◆ **YOUR ASSIGNMENT**
Search the data below for "loosened"; list each line that holds it.

[[ STORED DATA, beginning ]]

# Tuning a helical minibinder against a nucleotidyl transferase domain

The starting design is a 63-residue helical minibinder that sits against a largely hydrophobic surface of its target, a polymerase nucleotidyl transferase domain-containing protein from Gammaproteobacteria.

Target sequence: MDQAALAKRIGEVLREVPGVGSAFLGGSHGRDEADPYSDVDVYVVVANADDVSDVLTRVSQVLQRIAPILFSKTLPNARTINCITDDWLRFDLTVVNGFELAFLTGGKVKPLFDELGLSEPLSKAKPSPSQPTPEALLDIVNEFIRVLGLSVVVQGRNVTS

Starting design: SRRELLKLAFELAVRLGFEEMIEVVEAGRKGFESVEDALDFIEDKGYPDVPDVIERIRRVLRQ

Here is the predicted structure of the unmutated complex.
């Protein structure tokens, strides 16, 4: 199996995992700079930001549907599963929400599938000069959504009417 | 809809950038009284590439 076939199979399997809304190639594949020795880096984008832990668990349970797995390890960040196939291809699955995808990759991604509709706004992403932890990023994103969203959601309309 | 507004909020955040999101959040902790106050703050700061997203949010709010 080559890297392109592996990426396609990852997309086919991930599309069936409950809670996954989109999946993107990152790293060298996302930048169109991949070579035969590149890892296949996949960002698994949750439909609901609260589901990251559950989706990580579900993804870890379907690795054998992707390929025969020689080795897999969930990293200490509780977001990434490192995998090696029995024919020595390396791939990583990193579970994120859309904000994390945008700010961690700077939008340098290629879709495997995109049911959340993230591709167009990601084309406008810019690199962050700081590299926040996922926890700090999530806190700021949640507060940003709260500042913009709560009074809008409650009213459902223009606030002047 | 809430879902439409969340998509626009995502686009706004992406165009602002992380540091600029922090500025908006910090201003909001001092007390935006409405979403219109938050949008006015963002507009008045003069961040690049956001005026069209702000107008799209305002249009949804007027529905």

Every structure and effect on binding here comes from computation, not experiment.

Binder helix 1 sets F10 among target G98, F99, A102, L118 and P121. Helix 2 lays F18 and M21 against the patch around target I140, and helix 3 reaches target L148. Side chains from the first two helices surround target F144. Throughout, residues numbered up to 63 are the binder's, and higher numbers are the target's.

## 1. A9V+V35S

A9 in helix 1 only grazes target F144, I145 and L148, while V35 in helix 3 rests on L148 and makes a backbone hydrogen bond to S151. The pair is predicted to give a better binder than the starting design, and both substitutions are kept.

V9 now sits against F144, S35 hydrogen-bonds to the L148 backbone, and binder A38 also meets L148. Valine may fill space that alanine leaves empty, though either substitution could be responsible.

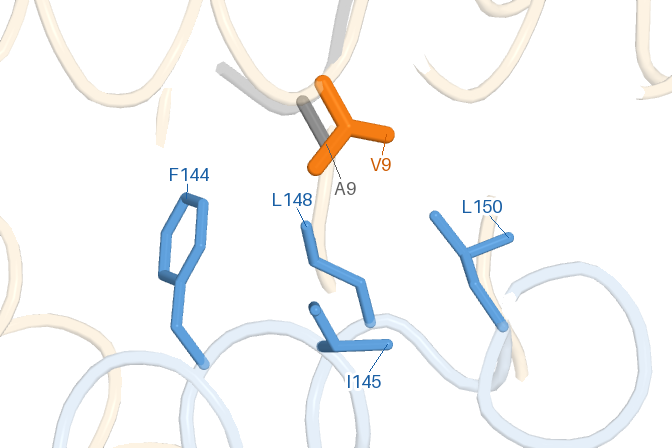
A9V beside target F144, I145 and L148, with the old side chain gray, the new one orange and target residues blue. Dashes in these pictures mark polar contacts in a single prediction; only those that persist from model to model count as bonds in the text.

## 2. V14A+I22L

[[ STORED DATA, end ]]
[[ STORED DATA, beginning ]]

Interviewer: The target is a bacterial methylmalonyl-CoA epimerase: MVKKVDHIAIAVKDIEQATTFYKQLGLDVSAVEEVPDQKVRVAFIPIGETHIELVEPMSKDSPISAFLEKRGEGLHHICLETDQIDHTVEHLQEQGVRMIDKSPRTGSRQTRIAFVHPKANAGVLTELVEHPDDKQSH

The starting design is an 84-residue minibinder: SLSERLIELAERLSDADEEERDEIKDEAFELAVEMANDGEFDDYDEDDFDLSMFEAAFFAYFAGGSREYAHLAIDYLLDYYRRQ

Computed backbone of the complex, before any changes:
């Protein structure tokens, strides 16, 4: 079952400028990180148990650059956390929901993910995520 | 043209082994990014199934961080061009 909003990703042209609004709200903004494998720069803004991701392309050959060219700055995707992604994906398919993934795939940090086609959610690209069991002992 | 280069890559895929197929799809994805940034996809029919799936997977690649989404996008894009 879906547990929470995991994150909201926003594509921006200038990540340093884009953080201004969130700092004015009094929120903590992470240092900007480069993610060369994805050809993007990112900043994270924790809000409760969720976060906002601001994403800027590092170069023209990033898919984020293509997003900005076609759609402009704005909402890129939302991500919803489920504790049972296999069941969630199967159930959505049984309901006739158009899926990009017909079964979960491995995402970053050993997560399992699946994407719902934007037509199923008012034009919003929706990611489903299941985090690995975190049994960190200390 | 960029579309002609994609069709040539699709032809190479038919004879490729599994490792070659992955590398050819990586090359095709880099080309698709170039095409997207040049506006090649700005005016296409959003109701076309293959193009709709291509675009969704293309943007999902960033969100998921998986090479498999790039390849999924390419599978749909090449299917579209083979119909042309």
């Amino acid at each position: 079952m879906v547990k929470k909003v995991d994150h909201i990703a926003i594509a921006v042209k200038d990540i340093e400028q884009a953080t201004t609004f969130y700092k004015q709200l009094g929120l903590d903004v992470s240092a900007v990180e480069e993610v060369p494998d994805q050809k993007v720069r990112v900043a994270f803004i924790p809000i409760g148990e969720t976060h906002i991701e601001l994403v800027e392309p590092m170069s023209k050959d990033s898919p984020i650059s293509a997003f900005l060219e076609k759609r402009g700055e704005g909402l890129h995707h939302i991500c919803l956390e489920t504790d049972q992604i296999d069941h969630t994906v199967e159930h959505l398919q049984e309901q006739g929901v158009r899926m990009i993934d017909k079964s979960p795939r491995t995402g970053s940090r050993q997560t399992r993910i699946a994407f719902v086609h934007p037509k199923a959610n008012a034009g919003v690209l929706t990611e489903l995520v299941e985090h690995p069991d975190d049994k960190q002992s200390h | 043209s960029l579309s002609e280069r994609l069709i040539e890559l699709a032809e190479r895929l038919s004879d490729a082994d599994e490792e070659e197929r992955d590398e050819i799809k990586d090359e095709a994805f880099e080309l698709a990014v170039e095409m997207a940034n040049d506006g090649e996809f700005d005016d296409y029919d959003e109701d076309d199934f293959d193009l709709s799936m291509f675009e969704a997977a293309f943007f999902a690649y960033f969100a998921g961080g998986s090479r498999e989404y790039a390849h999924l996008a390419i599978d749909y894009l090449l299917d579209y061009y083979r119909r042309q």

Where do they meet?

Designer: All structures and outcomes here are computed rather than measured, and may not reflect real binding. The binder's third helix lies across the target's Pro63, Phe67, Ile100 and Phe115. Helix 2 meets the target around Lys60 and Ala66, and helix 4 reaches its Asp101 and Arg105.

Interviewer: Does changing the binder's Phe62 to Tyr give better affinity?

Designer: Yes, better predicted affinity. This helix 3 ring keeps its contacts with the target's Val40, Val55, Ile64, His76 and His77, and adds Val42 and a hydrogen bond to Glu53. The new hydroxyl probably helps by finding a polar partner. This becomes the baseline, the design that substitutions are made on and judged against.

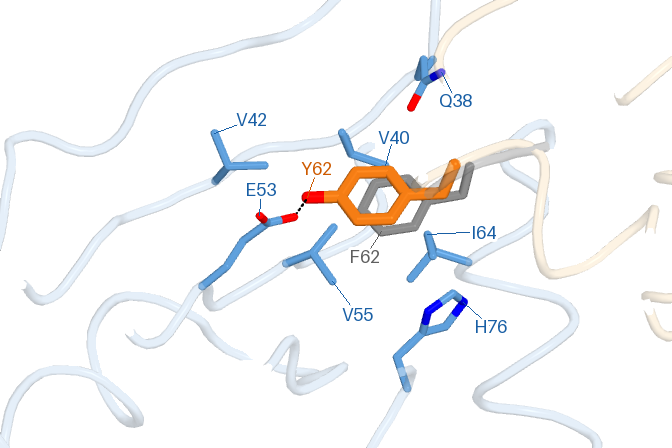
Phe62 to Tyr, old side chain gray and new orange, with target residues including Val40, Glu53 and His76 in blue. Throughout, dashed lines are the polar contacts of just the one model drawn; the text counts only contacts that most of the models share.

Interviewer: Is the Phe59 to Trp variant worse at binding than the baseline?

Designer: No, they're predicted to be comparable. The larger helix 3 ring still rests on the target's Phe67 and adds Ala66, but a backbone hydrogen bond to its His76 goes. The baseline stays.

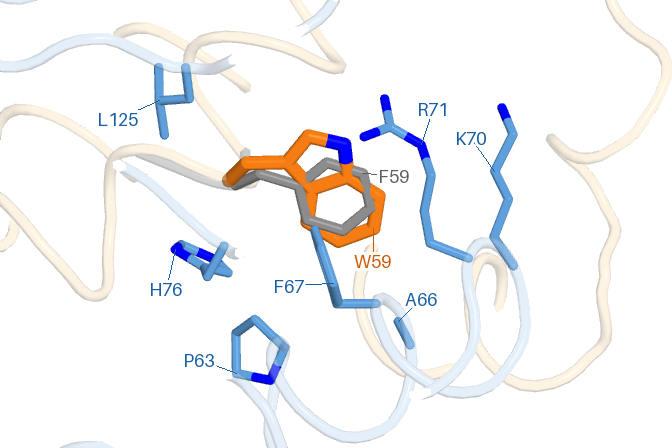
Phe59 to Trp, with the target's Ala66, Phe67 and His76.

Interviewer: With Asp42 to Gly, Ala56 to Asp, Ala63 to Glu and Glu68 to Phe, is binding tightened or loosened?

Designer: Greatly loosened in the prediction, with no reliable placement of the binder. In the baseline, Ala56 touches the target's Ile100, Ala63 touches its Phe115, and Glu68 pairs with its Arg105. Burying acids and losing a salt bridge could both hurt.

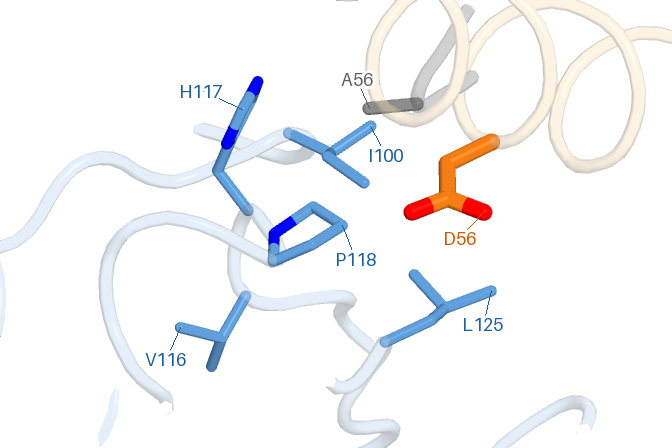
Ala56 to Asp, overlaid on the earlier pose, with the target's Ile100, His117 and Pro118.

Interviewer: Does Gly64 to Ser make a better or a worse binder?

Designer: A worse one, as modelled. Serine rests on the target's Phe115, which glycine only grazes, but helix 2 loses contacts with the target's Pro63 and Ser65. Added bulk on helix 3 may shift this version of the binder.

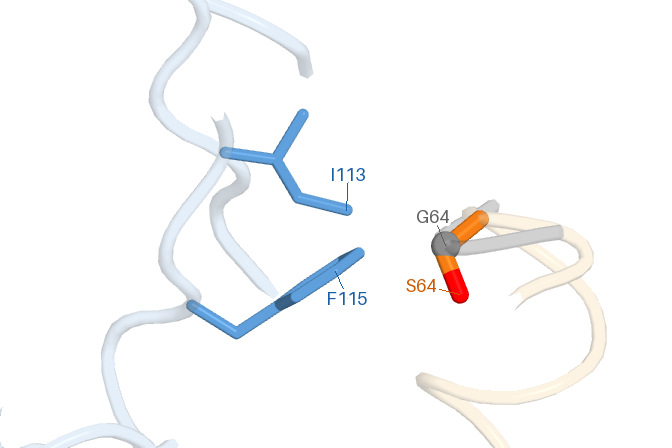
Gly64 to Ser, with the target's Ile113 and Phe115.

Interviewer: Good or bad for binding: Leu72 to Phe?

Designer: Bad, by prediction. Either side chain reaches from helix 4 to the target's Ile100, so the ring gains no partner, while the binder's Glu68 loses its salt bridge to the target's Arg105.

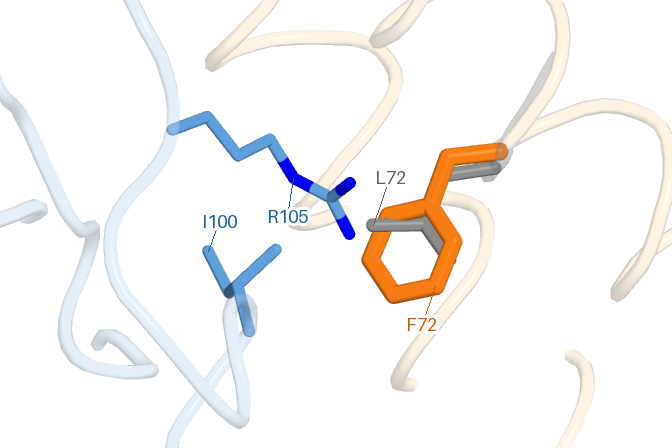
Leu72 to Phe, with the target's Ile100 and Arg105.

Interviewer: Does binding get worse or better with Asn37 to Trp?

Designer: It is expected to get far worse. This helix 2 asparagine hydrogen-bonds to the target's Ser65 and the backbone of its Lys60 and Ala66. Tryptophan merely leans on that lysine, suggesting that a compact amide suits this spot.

[[ STORED DATA, end ]]

◆ **WRITTEN SOLUTION**
Interviewer: With Asp42 to Gly, Ala56 to Asp, Ala63 to Glu and Glu68 to Phe, is binding tightened or loosened?
Designer: Greatly loosened in the prediction, with no reliable placement of the binder. In the baseline, Ala56 touches the target's Ile100, Ala63 touches its Phe115, and Glu68 pairs with its Arg105. Burying acids and losing a salt bridge could both hurt.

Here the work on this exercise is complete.